后张法预应力混凝土梁曲线钢束锚固损失的精确分析

为了改进后张梁曲线钢束锚固损失计算方法，通过分析钢束微段的平衡，利用变形协调条件及应力连续条件，导出了后张梁曲线钢束锚固损失的精确计算公式。在导出的精确公式的基础上，分析了钢束张拉时的摩阻作用与锚固时的反摩阻作用之间的差别，指出了现行桥梁设计规范中锚固损失计算方法的近似性和不合理性。通过简支梁和连续梁钢束算例，对比了现行桥梁设计规范中的锚固损失计算方法及误差。研究结果表明：钢束锚固时的反摩阻作用小于张拉时的摩阻作用；现行铁路桥梁设计规范中的简化计算方法具有较好的计算精度，而现行公路桥梁设计规范中的简化计算方法会导致很大偏差；按现行公路桥梁设计规范中给出的简化公式计算的反摩阻影响长度可超过精确值70%以上，钢束端部的锚固损失计算值小于精确值30%以上；从简化计算考虑，建议设计公路桥梁时采用现行铁路桥梁设计规范中的反向摩阻计算方法。

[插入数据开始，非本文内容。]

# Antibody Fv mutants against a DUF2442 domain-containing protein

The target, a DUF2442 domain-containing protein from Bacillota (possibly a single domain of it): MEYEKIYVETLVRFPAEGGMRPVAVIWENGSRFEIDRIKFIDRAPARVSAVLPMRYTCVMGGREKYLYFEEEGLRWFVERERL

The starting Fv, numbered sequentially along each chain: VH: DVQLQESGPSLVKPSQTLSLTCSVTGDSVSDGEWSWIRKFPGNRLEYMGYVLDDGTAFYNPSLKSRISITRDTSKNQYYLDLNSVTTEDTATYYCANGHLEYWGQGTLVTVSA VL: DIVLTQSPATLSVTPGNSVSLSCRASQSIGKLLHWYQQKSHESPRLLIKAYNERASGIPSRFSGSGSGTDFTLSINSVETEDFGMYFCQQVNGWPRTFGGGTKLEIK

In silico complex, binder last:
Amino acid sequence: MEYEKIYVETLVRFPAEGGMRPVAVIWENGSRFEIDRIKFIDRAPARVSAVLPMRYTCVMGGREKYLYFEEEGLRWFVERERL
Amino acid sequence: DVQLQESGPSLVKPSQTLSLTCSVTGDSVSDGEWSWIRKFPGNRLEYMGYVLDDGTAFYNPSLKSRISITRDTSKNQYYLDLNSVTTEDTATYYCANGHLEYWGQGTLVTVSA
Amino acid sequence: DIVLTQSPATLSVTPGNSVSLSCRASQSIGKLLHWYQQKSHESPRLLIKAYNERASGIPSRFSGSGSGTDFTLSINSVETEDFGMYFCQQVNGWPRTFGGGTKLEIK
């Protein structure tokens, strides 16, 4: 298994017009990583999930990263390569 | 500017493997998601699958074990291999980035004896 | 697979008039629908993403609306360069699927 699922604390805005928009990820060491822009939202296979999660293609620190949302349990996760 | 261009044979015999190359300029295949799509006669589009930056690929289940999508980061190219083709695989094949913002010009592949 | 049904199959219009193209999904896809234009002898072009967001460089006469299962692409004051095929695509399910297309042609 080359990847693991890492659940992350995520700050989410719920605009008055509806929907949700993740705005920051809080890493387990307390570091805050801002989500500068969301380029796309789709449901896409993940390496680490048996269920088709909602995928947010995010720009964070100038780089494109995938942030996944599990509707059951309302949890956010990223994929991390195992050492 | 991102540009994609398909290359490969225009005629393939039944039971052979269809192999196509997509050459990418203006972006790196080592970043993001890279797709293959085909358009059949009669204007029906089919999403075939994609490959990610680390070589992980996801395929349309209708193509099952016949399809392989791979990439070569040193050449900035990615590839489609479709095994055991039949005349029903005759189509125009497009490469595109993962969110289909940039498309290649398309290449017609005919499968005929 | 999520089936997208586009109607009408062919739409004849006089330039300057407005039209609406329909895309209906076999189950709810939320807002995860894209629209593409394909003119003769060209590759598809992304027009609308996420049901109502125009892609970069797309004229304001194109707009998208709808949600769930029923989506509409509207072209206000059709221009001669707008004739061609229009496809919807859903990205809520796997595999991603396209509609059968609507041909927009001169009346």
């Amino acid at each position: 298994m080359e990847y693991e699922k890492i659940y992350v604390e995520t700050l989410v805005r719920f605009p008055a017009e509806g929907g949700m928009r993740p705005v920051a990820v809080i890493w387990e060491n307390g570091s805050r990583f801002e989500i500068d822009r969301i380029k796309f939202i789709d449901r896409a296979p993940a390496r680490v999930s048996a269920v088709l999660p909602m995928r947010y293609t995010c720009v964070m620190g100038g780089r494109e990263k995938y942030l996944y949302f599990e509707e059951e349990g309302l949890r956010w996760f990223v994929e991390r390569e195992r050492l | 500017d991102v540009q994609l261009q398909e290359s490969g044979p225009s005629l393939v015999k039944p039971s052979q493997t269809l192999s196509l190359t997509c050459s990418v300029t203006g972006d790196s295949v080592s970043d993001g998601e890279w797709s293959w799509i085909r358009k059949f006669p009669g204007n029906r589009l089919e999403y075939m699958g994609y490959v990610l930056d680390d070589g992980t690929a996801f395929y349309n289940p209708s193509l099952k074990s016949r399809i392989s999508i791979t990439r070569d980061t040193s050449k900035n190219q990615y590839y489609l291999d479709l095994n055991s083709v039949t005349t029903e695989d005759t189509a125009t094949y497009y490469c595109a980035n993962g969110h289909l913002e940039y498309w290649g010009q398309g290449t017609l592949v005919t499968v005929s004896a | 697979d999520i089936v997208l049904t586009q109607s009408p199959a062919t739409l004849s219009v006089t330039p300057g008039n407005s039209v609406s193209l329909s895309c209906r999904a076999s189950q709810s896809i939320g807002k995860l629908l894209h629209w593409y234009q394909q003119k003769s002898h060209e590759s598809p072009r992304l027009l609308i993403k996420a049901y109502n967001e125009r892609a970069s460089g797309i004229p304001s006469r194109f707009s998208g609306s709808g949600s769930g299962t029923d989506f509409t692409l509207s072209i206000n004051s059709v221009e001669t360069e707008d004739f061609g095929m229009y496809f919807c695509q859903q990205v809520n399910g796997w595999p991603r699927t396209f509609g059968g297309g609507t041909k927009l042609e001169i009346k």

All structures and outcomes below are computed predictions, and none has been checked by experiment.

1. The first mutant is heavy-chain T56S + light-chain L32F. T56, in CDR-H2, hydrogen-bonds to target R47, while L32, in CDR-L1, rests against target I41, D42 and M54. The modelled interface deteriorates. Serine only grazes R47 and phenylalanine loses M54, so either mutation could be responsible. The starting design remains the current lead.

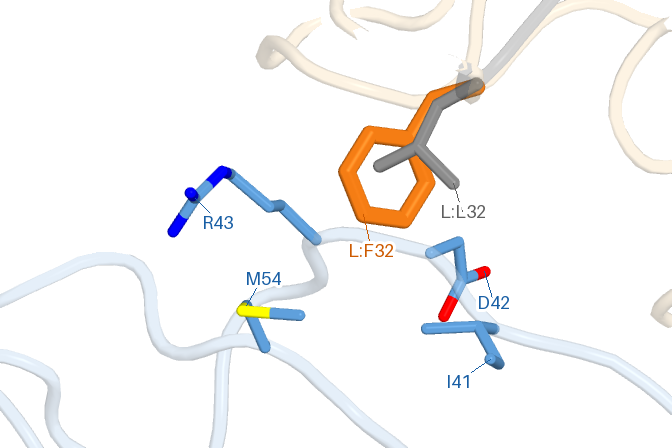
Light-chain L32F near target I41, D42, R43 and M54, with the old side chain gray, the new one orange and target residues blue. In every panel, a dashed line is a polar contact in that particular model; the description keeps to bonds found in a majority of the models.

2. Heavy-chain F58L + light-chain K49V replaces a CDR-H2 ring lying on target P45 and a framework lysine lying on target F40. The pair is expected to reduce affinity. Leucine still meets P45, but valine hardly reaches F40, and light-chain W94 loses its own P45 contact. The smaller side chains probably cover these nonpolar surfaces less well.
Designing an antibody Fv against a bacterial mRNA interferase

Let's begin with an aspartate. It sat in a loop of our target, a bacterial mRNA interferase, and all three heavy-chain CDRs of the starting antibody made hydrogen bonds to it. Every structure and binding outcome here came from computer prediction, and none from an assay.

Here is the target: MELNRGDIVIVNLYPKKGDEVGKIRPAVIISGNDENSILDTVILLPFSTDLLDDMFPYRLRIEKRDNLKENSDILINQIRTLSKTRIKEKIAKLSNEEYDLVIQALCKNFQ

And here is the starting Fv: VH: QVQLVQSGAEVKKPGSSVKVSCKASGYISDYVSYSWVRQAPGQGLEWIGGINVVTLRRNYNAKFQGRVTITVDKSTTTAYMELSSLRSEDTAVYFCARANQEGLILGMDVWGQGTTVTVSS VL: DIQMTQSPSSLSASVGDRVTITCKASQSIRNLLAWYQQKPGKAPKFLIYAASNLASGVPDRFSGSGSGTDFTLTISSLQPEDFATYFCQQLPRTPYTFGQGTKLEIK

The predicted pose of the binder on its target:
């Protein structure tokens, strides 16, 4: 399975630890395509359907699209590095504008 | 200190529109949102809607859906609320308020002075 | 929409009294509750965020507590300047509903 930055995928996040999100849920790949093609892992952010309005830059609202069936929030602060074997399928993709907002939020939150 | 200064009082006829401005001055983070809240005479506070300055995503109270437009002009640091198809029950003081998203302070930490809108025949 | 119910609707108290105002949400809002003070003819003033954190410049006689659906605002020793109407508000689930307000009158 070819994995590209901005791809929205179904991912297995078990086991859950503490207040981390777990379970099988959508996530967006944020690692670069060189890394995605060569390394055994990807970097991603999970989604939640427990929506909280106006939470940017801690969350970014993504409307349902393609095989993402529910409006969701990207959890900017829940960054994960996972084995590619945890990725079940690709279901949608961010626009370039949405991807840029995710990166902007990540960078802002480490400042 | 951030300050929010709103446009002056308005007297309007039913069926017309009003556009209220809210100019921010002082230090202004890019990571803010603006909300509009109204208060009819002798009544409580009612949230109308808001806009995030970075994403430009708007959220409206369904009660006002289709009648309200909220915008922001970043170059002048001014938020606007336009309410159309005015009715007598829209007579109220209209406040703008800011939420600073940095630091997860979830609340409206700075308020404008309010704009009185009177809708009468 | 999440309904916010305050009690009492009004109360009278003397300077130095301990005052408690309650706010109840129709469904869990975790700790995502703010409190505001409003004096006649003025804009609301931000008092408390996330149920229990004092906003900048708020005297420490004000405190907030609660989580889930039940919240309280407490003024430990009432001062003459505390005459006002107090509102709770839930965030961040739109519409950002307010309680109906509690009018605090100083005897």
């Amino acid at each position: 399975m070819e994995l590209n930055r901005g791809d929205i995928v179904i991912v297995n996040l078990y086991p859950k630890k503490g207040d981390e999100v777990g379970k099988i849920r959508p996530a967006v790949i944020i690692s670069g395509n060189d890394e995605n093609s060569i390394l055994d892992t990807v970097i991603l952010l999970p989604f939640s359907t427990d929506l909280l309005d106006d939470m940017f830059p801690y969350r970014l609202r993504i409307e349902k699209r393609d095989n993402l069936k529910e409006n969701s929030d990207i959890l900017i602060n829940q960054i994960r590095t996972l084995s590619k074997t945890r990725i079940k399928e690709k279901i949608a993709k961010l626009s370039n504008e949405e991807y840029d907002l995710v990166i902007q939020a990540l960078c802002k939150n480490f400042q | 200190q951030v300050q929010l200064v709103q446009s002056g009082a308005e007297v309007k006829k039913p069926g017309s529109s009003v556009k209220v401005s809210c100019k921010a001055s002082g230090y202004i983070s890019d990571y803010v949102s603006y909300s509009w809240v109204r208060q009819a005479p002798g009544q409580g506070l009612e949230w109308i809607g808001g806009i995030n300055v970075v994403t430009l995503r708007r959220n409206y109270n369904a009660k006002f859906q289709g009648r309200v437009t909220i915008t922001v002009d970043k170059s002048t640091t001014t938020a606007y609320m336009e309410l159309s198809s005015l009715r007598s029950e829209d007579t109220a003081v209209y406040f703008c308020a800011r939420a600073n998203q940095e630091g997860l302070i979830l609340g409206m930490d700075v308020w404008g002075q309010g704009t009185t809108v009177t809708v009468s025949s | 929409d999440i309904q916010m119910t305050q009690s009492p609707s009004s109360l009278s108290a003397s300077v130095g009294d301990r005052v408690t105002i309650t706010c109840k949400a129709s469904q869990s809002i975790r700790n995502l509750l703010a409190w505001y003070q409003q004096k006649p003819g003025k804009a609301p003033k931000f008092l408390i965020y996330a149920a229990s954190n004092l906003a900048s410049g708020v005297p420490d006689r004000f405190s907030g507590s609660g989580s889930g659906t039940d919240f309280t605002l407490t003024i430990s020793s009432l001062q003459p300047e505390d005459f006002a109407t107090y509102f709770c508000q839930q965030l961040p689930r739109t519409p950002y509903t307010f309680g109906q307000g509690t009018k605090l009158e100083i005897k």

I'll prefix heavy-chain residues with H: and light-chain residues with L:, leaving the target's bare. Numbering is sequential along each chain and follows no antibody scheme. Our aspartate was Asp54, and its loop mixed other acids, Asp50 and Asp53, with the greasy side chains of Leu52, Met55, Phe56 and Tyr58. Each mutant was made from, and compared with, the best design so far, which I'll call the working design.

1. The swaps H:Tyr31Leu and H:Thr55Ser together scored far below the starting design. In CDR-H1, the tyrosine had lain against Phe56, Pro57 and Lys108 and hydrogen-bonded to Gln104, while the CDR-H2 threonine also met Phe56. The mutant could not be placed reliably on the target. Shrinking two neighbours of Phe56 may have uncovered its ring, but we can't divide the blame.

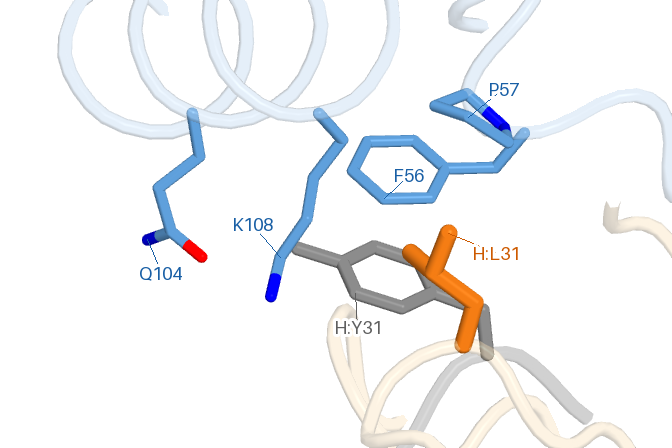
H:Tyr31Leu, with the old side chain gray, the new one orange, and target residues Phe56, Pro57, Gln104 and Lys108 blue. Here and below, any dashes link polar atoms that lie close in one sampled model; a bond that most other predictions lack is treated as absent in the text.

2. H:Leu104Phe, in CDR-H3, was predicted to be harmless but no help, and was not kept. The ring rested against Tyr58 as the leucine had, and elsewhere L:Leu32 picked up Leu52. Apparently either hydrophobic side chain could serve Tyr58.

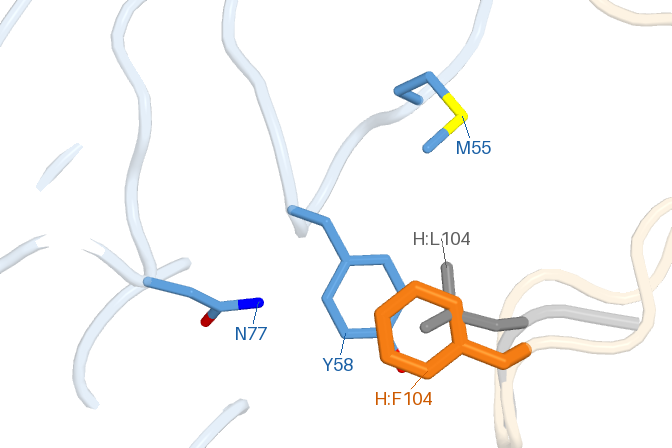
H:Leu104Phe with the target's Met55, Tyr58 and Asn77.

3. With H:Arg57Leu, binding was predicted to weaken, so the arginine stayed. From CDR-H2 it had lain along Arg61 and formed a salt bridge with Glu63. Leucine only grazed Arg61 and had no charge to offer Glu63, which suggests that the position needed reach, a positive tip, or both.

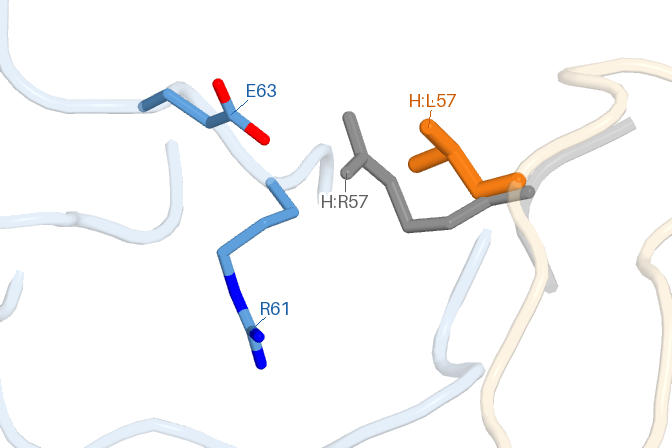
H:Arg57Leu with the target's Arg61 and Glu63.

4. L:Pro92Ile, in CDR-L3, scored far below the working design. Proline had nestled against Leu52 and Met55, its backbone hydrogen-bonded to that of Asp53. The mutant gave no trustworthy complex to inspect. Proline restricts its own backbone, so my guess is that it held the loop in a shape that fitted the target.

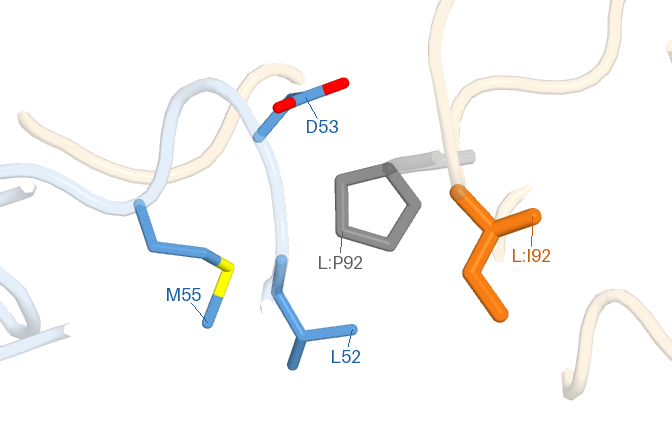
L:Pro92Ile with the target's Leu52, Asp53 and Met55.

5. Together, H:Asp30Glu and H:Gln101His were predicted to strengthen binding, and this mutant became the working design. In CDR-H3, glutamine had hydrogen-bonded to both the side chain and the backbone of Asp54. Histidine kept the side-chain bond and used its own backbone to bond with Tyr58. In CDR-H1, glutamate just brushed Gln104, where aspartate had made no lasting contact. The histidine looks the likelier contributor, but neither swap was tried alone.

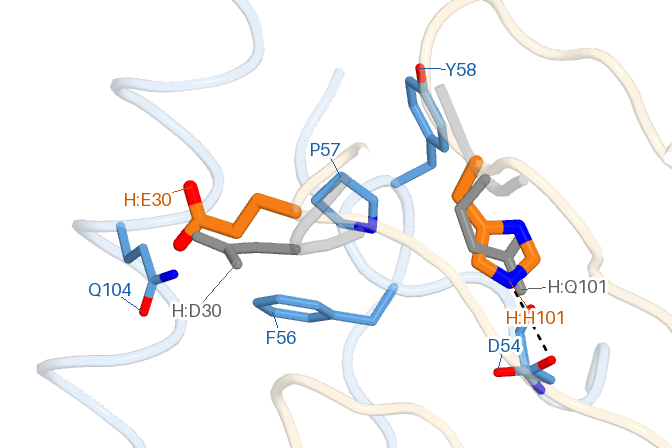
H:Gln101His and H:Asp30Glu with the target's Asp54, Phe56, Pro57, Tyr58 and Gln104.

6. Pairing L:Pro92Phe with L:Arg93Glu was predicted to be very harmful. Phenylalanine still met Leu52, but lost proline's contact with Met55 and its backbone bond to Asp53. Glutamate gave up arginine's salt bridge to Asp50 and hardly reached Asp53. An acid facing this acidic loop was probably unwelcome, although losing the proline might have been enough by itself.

Exact Analysis on Anchorage Loss of Curved Tendon in Post-tensioned Prestressed Concrete Beams

In order to improve the calculation method for anchorage loss of curved tendon in post-tensioned beams, the precise formulas for calculating anchorage loss of curved tendon in post-tensioned beams were derived by analyzing the equilibrium of a differential segment tendon and using the conditions of deformation compatibility and stress continuity. Based on the precise formulas derived, the difference between the friction effect in stretching and the reverse-friction effect in anchoring was analyzed. The approximation and irrationality of the anchorage loss calculation method in current bridge design codes were presented. Numerical examples of tendons in a simply supported beam and a continuous beam were provided to compare the calculation methods and errors for anchorage loss in the current bridge design codes. The results show that the reverse-friction effect in anchoring is smaller than the friction effect in stretching, and that the simplified method in current railway bridge code has relatively good precision while that in current highway bridge code may result in large deviation. Moreover, the reverse-friction influence length calculated by applying the current highway bridge code exceeds the precise value more than 70%, and the calculated anchorage loss at the ends of tendon underestimates precise value more than 30%. Therefore, in consideration of simplification, it is suggested that the reverse-friction analysis method in the current railway bridge design code can be applied in the design of highway bridges.